Бернар едва не подавился супом. Он ведь ничего об этом не знал.
— И когда? — он сделал равнодушное лицо.
— Позавчера. Я забыла тебе сказать. У нас была Аннет. А потом ты работал.
Значит, их не было здесь уже несколько дней. Вот так. Сезон тенниса закончен. Следовательно, Матильду он больше не увидит. Разве что когда-нибудь случайно встретятся в Гренобле. Вместо долгожданного облегчения тоска охватила его душу. Как будто в один миг он потерял что-то необыкновенно дорогое. Да, теперь он действительно потерял ее. И ничего не будет о ней знать.
От этих мыслей он совсем поник. Бернар сидел, неподвижно застыв, держа ложку в тарелке.
— Суп недосолен? — Арлетт догадывалась, чем была вызвана его задумчивость.
Но он не шелохнулся. И продолжал сидеть со стеклянными, ничего не видящими глазами.
— Тебе не понравился суп? — громко спросила Арлетт.
— А? Нет, нет. Суп замечательный, — Бернар очнулся. — Но немного островат. Да, островат. Вероятно, ты переборщила с приправами.
— Но ты всегда любил острое…
Бернару нечего было сказать, и он решил промолчать. Тома лениво водил по тарелке ложкой. Ему нравилось подражать отцу.
— А ты, Тома, чего не ешь?
— Суп слишком острый, — мальчик скорчил кислую гримасу.
Арлетт, переглянувшись с Бернаром, рассмеялась. Сынишке она почти не добавляла приправ. Его солидарность с отцом казалась забавной.
Глава Двадцать Седьмая
Ночью Бернар проснулся от странного назойливого скрипа за окном. Накрыв голову одеялом, он пытался уснуть, но неприятный, действующий на нервы треск продолжался и раздражал все больше. Бернар встал, подошел к окну, осторожно отдернул штору.

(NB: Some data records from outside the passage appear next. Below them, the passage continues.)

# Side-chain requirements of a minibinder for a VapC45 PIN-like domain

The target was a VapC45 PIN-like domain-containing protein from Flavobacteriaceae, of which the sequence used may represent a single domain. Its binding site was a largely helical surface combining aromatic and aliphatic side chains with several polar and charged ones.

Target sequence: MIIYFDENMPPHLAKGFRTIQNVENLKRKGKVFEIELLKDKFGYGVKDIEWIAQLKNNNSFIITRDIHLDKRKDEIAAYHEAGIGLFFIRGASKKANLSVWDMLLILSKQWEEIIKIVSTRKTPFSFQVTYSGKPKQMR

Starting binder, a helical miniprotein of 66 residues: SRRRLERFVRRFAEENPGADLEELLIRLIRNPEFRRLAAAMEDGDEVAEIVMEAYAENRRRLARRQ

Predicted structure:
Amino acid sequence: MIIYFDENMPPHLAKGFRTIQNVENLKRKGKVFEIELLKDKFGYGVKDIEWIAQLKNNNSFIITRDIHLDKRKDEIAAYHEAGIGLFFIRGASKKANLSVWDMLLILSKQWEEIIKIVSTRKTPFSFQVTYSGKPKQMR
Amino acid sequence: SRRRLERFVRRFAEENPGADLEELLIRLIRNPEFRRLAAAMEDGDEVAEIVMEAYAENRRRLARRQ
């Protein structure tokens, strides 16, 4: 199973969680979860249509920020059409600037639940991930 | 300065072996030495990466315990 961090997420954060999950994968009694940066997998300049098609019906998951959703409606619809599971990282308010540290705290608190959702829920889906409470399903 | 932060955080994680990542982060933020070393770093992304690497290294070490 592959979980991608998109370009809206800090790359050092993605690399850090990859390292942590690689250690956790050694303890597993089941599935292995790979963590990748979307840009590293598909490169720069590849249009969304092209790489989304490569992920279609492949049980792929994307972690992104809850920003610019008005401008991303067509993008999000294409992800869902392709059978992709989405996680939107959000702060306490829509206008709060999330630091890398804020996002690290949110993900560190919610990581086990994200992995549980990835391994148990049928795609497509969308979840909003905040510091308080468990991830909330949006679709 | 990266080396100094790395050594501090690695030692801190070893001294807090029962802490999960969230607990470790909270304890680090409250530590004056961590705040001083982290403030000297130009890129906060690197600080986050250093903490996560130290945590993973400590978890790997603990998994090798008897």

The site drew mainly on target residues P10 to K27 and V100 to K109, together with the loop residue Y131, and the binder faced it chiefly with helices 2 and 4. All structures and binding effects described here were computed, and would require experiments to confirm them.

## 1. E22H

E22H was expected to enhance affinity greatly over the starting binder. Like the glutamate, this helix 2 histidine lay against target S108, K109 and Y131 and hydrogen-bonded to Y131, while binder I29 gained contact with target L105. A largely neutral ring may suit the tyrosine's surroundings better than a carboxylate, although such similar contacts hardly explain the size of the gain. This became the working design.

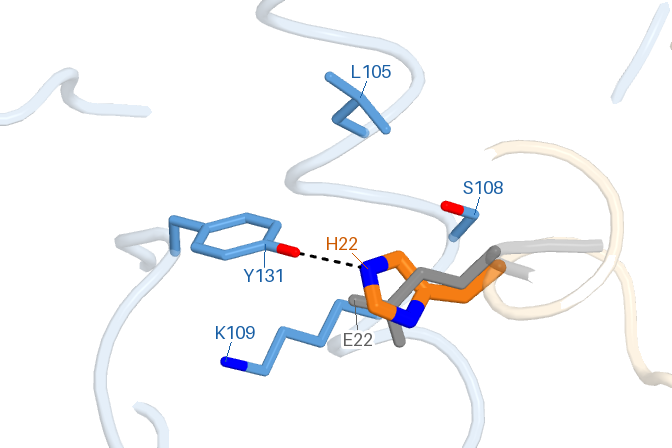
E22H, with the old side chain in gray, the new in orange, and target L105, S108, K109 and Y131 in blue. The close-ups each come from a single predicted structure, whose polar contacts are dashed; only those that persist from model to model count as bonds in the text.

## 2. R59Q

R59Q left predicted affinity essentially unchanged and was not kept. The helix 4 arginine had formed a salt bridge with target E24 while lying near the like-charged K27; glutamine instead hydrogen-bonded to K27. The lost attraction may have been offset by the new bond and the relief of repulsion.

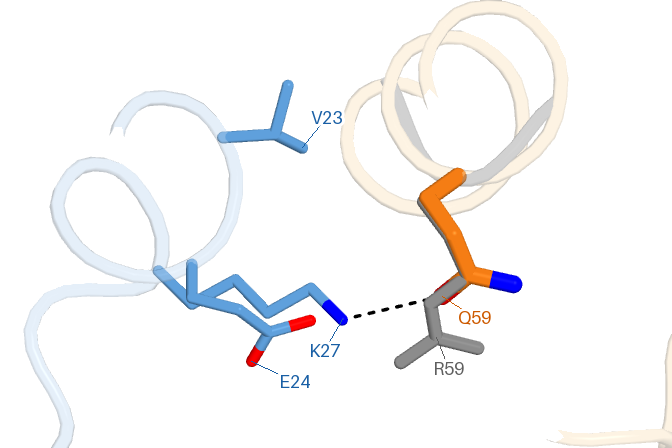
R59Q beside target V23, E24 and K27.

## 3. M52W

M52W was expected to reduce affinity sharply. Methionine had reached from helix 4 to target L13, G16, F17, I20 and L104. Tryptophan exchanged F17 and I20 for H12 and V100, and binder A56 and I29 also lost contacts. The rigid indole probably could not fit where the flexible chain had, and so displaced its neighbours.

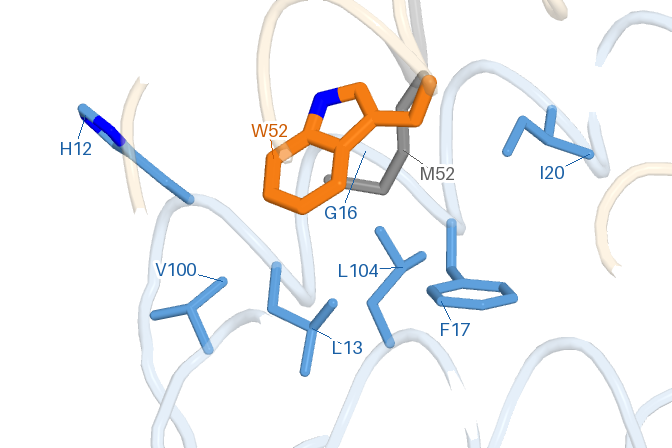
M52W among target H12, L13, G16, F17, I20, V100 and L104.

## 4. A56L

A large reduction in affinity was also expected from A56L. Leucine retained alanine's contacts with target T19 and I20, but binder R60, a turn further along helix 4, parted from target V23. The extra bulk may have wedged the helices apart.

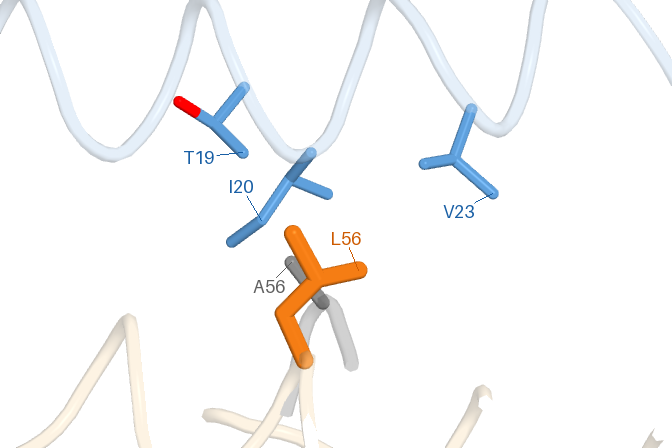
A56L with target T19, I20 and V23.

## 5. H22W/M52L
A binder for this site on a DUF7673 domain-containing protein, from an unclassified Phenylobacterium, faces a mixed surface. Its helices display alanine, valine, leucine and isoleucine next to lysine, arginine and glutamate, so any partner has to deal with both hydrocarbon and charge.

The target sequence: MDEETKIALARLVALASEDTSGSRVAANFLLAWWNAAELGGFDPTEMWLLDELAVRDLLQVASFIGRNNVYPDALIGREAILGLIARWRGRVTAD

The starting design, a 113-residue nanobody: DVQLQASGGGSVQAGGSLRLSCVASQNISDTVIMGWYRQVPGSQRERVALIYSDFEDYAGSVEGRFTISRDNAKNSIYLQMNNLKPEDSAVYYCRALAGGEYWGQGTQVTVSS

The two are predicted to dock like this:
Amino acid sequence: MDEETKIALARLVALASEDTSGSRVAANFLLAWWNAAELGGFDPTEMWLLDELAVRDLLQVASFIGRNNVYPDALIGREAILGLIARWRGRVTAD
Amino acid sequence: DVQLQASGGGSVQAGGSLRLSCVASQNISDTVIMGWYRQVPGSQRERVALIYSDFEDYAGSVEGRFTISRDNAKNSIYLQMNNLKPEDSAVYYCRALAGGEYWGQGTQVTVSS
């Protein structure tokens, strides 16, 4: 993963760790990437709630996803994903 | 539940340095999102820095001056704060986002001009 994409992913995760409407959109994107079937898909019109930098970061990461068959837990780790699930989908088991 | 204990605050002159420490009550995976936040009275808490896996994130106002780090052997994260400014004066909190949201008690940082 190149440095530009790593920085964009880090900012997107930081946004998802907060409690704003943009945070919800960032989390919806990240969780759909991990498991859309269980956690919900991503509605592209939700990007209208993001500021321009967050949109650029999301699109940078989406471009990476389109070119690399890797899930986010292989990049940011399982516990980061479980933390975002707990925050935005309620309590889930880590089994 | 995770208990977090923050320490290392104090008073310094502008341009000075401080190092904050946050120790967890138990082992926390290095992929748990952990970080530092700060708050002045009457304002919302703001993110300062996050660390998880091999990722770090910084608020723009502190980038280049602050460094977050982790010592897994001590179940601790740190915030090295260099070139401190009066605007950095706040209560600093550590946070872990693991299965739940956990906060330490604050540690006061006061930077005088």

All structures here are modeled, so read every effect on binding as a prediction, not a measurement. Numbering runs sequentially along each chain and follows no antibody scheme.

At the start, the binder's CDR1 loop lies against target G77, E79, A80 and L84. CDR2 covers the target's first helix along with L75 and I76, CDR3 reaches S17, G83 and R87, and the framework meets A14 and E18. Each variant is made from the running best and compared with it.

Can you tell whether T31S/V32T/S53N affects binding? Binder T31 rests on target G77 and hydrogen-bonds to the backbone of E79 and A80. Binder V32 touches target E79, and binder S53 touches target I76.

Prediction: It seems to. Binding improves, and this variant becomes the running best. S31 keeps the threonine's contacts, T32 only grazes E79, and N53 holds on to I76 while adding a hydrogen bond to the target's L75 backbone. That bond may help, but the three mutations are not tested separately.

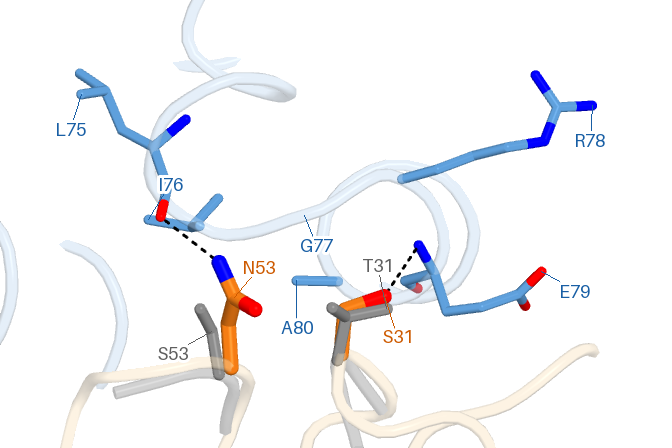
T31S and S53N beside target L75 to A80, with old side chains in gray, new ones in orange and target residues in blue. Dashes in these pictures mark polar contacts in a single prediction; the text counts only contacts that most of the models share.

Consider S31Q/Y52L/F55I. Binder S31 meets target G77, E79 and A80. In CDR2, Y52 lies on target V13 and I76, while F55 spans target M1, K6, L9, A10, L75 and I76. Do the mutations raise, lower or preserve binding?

Ночная улица была пуста, и только завывающий ветер срывал увядшие листья с деревьев. Но странные звуки не прекращались.
Осторожно, на цыпочках, чтобы не разбудить Арлетт, которая крепко спала, закутавшись с головой в одеяло, он подошел к другому окну. Дверь в бывшем доме Бушоров была открыта и от ветра она то открывалась, то закрывалась, громко хлопая и скрипя.
Все это показалось Бернару очень странным. Ведь дом был закрыт, ключ должен находиться в бюро по найму домов. На минуту он растерялся, не зная, как поступить. Но назойливый скрип не затихал и все больше разжигал его любопытство.
На кресле он нащупал свой свитер и брюки. Взяв все в охапку, Бернар бесшумно вышел из спальни.
Держась за перила, плохо ориентируясь в темноте, он спустился вниз. На кухне наспех оделся. Дверь продолжала скрипеть. Здесь, внизу, эти звуки были слышны еще отчетливее. Он опять выглянул в окно. Возле соседнего дома показались тени. В груди у Бернара бешено заколотилось сердце. Он никогда не был трусом, но все происходящее выглядело слишком загадочным и рождало тревогу.